Items from a data source
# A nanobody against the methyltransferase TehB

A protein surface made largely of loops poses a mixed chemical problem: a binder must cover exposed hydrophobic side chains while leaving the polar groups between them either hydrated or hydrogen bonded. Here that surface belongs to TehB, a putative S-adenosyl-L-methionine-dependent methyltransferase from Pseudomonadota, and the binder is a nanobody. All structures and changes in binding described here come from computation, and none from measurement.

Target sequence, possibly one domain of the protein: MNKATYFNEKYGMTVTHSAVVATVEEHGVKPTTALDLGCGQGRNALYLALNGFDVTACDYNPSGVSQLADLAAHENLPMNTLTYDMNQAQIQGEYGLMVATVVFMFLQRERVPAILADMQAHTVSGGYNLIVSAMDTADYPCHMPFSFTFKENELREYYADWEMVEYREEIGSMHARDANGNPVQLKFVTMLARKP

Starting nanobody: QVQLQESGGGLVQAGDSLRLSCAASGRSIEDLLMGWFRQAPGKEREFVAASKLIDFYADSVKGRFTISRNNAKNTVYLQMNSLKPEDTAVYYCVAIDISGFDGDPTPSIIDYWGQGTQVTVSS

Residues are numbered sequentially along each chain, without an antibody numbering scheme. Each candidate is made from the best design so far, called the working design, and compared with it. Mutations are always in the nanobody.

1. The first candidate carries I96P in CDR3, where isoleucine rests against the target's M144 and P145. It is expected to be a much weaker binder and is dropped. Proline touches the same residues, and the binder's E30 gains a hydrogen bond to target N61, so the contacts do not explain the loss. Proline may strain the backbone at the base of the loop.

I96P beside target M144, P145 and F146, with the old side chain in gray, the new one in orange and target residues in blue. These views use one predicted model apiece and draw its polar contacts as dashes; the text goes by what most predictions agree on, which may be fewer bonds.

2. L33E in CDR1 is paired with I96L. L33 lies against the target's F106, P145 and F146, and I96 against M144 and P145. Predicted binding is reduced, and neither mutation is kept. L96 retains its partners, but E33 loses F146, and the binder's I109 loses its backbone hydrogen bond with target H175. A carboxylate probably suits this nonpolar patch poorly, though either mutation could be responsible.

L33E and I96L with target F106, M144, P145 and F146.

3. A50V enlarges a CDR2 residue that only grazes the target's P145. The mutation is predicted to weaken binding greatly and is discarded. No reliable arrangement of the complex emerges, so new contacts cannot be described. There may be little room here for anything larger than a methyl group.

== EXERCISE GOAL ==
Where a line of the data holds "made", show that line.

== ANSWER FOR THIS EXERCISE ==
A protein surface made largely of loops poses a mixed chemical problem: a binder must cover exposed hydrophobic side chains while leaving the polar groups between them either hydrated or hydrogen bonded. Here that surface belongs to TehB, a putative S-adenosyl-L-methionine-dependent methyltransferase from Pseudomonadota, and the binder is a nanobody. All structures and changes in binding described here come from computation, and none from measurement.
Residues are numbered sequentially along each chain, without an antibody numbering scheme. Each candidate is made from the best design so far, called the working design, and compared with it. Mutations are always in the nanobody.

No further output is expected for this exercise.